I get how the raise hole wouldn't matter because the force ends up on the rivet regardless of the hole selected. I did move a rod and retune it to see if it made any difference in the pull return spring adjustment required, but it did not.

This maybe isn't related to my raise question, but I lubed the heck out of the changer, and things are very very slippery until I load the changer with a string. When I tune a string up to pitch and make the lower return spring too loose, it of course doesn't have enough pull against the string tension to fully return to the stop after a lower, say for example it returns to 2mm away from the stop. If I then move the pull lever with a screwdriver and let go, one would expect that in a perfect frictionless world that that lever would return to that 2mm position again, where the string tension again is balancing against the spring. What I see is that when I move it with my screwdriver, it just sticks where I move it to. I can pull it 4mm from the stop, let go, and it stays there. i can push it all the way to the stop and it stays there. Is this friction on the axle? Maybe it's OK, but I have to tighten the pull return springs pretty much to overcome this friction to make it return to the stop after a pedal pull. My springs are maxxed out on the E9 pedal C raises.

[Donny Hinson]

Do this:
Remove the string and the lower return spring. Then move the changer finger with your finger. It should move back and forth effortlessly.

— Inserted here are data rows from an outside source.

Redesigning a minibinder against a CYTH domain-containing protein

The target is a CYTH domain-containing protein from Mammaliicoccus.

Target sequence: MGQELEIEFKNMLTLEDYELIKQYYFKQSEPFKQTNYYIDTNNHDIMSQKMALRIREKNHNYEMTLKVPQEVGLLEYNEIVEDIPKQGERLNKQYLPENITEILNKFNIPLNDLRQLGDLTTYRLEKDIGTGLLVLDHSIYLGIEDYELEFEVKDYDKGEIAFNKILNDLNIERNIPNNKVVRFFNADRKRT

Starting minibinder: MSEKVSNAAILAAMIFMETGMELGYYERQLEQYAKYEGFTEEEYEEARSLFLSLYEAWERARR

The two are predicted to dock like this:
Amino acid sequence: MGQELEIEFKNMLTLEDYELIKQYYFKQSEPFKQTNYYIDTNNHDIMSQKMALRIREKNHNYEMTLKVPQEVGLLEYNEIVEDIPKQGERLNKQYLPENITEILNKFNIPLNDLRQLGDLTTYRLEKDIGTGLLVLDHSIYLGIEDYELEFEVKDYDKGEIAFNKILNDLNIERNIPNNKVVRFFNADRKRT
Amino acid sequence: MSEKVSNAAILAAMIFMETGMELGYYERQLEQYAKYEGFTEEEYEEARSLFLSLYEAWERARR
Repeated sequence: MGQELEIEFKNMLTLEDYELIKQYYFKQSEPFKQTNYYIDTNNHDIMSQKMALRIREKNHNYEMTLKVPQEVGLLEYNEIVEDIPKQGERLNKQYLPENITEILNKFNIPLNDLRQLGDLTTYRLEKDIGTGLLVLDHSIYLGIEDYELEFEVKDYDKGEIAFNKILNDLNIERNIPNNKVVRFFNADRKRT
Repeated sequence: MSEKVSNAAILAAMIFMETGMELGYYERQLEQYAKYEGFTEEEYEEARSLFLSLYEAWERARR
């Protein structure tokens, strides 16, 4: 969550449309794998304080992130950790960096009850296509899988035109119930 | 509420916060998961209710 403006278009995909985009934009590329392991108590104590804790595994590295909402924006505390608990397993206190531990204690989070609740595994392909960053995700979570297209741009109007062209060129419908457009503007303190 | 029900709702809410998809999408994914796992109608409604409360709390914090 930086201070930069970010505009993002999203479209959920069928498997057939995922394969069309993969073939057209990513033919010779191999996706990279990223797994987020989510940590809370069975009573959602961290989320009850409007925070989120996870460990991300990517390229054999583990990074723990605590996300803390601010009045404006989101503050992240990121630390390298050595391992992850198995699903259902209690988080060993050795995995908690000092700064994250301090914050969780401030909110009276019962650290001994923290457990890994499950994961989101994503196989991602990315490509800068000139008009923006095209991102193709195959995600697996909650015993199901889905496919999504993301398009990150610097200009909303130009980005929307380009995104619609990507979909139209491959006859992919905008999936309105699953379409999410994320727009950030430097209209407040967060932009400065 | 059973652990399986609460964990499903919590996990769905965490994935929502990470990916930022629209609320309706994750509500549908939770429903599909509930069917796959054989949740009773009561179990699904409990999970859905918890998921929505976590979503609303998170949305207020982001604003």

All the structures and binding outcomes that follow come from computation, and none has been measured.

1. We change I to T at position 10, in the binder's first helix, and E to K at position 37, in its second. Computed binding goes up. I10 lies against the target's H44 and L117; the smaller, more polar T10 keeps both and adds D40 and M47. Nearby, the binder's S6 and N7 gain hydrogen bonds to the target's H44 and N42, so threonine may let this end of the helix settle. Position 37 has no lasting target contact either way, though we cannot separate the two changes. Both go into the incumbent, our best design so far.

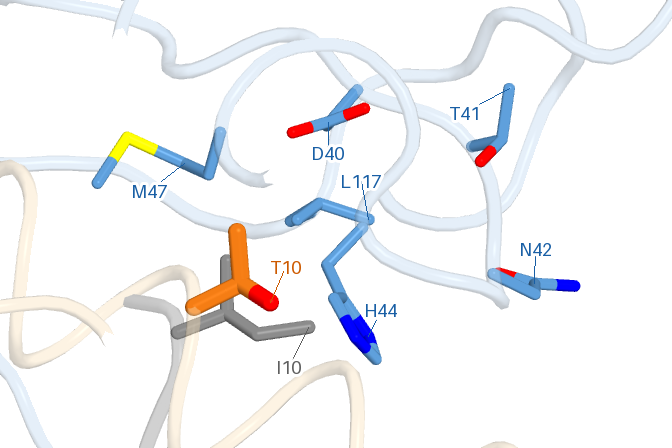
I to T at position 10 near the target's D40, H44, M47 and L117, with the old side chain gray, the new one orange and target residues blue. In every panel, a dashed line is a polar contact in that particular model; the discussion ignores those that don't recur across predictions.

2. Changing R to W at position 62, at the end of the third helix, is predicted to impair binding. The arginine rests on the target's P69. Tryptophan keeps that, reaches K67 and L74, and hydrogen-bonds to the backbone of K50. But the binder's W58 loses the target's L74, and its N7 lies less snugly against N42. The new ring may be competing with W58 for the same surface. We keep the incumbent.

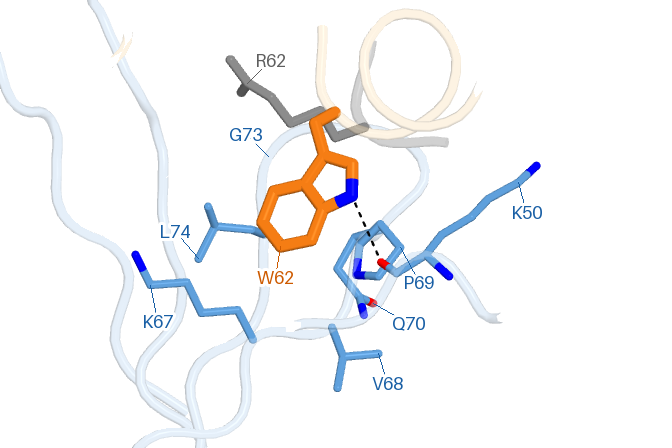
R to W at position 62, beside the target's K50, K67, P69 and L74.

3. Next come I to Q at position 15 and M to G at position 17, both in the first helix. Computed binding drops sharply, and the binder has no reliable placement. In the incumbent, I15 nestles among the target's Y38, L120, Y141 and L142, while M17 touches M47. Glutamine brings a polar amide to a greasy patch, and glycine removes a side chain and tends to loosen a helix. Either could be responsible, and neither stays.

Now, hold the raise finger and see if the lowering finger still slides back and forth easily. If it doesn't, the finger is gummed up and will require some cleaning and relubing. More often than not, it's the finger being gummed up that causes the problem, not the changer axle.

[Glenn Demichele]

Thanks Donny: Yes, with no string and no spring, both the raise and lower fingers move very freely against teach other and the axle. When I add the string and the spring, but no rods, the lower lever gets “sticky”, where if I push it, I can move it but stays where I leave it. If I move it father,, it comes back toward center but sticks before it gets to the balance point.

[Ian Worley]

It does sound like you might just need a little more tension on the return spring(s) so they return reliably, but perhaps I'm misunderstanding what you're saying. Springs do lose strength over time, but that state of relative equilibrium you described in the lowering scissor where it kind of stays where you put it typically just means you need to tighten the spring (assuming the scissor still moves relatively freely without grinding or binding when you push it or pull it).

Keep in mind that the leverage is very different on the return spring side of the equation vs the string side, it's not a 1:1 relationship. String tension is pulling directly on the finger, but leverage is based solely on the radius of the finger, which is relatively short. The return spring is pulling on a much longer compound lever with typically two intermediate pivot points between it and the finger, so there are more mechanical interactions where additional friction could arise. If something is binding or hanging up it's more likely here as Donny suggested, and not likely at the axle. The string pulls the finger in a linear fashion, perpendicular to it, whereas the return spring is essentially pulling off-center because the lowering scissor pivots off one end of an otherwise unsupported rivet that connects it to the raise scissor next to it (typically). If the rivet or its holes are worn or loose it would skew under tension such that it's no longer perpendicular to the holes it rides in, creating additional friction.